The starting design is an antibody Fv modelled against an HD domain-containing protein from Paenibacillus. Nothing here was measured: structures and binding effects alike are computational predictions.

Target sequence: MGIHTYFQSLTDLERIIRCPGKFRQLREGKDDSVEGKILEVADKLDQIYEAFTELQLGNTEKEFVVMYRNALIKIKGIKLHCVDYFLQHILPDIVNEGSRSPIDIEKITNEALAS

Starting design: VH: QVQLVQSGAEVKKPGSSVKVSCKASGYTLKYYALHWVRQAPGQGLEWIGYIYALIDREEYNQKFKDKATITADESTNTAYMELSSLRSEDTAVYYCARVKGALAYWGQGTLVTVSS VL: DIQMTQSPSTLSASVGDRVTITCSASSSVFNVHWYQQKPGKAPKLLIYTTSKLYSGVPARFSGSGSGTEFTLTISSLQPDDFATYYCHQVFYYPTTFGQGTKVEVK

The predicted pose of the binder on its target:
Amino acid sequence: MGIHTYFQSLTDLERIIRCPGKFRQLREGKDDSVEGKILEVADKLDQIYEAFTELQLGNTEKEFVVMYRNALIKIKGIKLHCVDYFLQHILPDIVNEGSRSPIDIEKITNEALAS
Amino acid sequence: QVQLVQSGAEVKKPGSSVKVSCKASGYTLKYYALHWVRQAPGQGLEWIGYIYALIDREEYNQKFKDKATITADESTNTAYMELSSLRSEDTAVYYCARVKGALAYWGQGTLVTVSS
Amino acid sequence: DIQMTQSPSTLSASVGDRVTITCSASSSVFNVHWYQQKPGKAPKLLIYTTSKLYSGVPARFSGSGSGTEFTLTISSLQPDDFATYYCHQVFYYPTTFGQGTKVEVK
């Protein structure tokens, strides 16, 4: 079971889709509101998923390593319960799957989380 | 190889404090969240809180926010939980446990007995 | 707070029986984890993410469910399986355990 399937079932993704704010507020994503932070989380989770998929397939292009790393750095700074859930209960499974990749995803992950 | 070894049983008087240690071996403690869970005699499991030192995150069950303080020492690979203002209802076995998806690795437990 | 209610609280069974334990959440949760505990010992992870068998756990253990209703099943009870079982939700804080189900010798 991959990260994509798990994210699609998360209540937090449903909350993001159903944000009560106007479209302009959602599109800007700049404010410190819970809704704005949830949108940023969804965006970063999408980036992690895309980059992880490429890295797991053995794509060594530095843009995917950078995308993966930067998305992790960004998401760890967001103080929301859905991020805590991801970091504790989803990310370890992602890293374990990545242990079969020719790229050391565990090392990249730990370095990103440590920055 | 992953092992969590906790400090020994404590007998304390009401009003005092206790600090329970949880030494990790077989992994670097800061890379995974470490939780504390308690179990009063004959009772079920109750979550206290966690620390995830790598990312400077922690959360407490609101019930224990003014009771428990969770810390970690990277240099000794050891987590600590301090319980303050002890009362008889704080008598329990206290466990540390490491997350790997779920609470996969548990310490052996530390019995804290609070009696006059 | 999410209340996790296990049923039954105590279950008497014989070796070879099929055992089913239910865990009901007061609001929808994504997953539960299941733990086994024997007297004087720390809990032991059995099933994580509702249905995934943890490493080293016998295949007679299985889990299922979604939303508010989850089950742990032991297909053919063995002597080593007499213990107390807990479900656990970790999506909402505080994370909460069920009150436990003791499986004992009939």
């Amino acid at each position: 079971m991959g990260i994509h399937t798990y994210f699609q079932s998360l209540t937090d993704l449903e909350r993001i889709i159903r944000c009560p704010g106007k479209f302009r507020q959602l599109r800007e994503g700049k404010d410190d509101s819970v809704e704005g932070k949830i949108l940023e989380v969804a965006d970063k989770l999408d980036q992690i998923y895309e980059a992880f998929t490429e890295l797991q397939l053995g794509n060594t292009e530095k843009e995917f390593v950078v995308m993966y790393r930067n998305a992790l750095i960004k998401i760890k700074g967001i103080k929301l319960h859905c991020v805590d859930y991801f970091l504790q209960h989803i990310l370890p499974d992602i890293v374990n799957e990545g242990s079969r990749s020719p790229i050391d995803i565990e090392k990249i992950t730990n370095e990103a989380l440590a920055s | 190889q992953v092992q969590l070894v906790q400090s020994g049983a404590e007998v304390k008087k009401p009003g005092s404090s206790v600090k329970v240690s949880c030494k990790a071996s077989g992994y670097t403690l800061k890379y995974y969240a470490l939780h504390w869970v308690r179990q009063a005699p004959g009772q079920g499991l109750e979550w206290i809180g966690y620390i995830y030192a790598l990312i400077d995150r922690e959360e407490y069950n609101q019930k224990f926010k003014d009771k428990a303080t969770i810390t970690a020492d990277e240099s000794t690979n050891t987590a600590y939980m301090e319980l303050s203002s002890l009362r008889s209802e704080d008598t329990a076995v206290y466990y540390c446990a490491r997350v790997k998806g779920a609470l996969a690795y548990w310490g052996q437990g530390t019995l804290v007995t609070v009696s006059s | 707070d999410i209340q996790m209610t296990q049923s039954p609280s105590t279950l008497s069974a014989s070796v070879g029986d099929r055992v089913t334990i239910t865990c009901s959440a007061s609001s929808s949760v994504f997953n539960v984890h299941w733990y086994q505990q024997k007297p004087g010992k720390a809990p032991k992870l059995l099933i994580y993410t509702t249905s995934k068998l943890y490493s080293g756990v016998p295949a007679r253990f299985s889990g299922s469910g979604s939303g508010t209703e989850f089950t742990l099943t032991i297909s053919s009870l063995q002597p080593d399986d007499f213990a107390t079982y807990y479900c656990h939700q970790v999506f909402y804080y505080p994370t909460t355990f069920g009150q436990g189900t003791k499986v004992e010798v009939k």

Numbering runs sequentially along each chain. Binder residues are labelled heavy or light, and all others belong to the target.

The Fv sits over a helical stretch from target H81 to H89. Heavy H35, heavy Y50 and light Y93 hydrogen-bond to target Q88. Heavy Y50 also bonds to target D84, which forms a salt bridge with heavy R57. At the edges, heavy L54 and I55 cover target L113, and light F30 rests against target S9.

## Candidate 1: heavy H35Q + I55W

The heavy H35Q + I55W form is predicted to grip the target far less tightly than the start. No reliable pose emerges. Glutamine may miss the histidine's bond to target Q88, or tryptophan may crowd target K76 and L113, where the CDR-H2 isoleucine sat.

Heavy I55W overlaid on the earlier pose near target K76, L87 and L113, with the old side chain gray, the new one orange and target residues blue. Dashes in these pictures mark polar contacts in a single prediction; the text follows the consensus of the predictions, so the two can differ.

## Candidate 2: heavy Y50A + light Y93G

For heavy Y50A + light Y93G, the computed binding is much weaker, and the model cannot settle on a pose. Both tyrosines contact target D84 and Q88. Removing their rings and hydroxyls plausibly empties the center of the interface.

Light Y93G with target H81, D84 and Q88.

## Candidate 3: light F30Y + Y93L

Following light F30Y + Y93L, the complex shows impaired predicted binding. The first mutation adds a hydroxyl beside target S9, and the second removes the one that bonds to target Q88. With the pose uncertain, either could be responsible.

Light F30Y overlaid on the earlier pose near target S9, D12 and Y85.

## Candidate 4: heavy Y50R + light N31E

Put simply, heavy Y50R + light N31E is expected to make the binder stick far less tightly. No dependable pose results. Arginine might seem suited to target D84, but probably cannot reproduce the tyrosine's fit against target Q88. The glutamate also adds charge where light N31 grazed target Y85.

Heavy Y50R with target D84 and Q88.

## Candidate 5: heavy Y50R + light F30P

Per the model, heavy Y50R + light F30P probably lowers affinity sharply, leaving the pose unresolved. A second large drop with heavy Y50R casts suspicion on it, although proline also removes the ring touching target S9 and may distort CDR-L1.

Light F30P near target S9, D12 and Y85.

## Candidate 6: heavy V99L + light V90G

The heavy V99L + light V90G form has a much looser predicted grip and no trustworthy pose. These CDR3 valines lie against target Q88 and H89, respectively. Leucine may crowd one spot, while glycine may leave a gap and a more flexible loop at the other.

_____

• [PROBLEM DETAILS]:
Within the material above, output exactly the lines from the one with "## Candidate 2: heavy Y50A + light Y93G" through the one with "## Candidate 4: heavy Y50R + light N31E", end lines included, and nothing besides.

• [OUTPUT OF THE EXERCISE]:
## Candidate 2: heavy Y50A + light Y93G

For heavy Y50A + light Y93G, the computed binding is much weaker, and the model cannot settle on a pose. Both tyrosines contact target D84 and Q88. Removing their rings and hydroxyls plausibly empties the center of the interface.

Light Y93G with target H81, D84 and Q88.

## Candidate 3: light F30Y + Y93L

Following light F30Y + Y93L, the complex shows impaired predicted binding. The first mutation adds a hydroxyl beside target S9, and the second removes the one that bonds to target Q88. With the pose uncertain, either could be responsible.

Light F30Y overlaid on the earlier pose near target S9, D12 and Y85.

## Candidate 4: heavy Y50R + light N31E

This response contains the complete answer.